Подруги Альбертины на какое-то время уехали. Мне хотелось ее развлечь. Я догадывался, что даже если она будет счастлива проводить каждый день в Бальбеке только со мной, ее счастье никогда не будет полным; в возрасте Альбертины (которого некоторые никогда не перерастают) человек еще не понимает, что эта ущербность зависит от того, кто испытывает счастье, а не от того, кто его дарит, и у моей подруги может возникнуть соблазн обвинить в своем разочаровании меня. Я бы предпочел, чтобы она обвиняла в нем обстоятельства, которые я бы подстроил таким образом, чтобы нам было как можно труднее оставаться наедине и в то же время чтобы ей не удавалось бывать в казино и на молу без меня. Потому я ее и попросил в тот день съездить со мной в Донсьер, где мне хотелось повидать Сен-Лу. Кроме того, опять-таки чтобы ее занять, я посоветовал ей вернуться к живописи, которой она когда-то училась. За этим занятием она бы не задумывалась, счастлива она или нет. Кроме того, я бы с удовольствием брал ее время от времени на обед к Вердюренам и Камбремерам; и те и другие, конечно, с удовольствием принимали бы у себя мою подругу, только надо будет заранее удостовериться, что г-жа Пютбюс уже уехала из Распельера.
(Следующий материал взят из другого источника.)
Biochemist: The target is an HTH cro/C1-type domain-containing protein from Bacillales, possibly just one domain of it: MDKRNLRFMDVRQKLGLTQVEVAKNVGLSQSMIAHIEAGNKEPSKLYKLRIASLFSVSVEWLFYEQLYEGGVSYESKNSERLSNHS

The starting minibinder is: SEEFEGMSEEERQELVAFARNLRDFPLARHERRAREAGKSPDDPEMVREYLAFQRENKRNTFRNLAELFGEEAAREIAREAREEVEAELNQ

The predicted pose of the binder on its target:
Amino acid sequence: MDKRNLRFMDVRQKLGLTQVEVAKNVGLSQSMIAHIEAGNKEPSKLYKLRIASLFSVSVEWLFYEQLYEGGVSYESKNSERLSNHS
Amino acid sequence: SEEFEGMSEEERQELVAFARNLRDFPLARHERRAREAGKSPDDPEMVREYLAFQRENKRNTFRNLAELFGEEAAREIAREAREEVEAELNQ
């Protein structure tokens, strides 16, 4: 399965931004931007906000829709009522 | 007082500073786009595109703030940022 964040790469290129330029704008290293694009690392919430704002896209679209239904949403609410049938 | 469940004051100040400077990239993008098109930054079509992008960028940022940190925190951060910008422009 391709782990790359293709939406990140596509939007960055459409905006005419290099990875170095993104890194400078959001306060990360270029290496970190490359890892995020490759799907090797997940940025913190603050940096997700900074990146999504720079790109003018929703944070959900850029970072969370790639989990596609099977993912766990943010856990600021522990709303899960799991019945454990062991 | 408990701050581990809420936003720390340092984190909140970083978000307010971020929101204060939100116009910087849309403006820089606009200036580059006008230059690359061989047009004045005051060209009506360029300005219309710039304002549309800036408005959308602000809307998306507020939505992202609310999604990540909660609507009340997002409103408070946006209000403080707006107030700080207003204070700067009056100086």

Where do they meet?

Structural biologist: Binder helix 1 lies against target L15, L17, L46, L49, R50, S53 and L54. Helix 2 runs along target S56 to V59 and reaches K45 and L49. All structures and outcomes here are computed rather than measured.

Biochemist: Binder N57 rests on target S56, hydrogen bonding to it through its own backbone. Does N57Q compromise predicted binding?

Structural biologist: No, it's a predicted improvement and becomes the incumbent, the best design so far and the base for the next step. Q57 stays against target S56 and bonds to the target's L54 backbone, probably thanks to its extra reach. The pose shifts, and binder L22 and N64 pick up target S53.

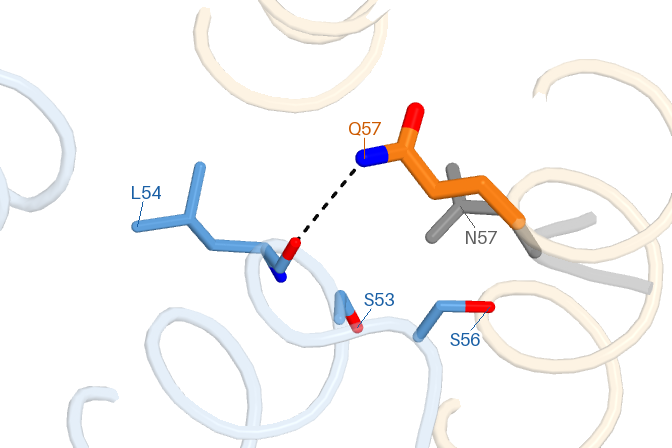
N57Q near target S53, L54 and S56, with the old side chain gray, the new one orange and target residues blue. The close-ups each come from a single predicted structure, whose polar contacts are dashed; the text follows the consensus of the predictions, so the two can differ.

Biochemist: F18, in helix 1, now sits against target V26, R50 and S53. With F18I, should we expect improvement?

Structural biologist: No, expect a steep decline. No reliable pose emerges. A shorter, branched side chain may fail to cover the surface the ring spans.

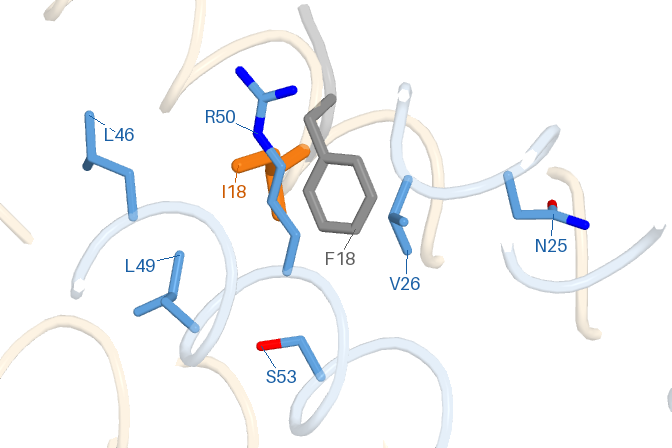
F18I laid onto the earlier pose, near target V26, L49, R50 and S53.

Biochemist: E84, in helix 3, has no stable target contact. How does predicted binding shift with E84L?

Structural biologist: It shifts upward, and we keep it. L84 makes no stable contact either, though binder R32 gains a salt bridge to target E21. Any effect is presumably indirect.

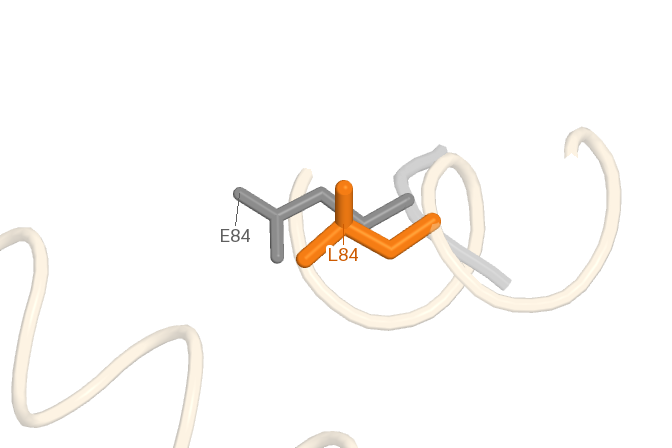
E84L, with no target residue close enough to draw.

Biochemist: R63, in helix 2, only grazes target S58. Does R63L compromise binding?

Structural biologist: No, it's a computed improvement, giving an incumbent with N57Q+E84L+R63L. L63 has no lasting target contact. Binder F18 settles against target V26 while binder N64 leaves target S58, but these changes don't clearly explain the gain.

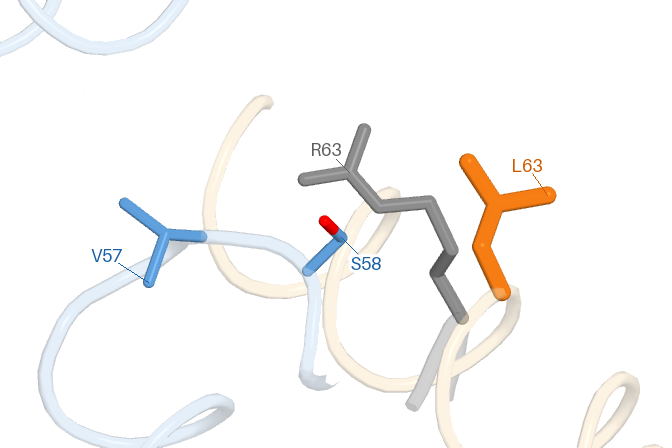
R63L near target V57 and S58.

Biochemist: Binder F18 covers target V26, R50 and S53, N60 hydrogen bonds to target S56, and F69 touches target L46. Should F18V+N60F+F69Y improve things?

Но убедиться в этом я мог только на месте; зная заранее, что послезавтра Альбертине нужно поехать куда-то по соседству с теткой, я воспользовался этим и отправил г-же Вердюрен записку с вопросом, не может ли она принять меня в среду. Если г-жа Пютбюс там, я как-нибудь увижусь с ее горничной, пойму, грозит ли мне ее приезд в Бальбек, и если да, то когда, чтобы в этот день увезти Альбертину куда-нибудь подальше. Теперь небольшой поезд местного значения, на котором мы ездили с бабушкой, совершал полный круг и заезжал в Донсьер-ла-Гупи, большую станцию, с которой идут поезда дальнего следования, в том числе экспресс, которым я ездил из Парижа, а потом обратно, повидать Сен-Лу. По случаю плохой погоды нас с Альбертиной довез до остановки поезда Бальбек-пляж омнибус из Гранд-отеля.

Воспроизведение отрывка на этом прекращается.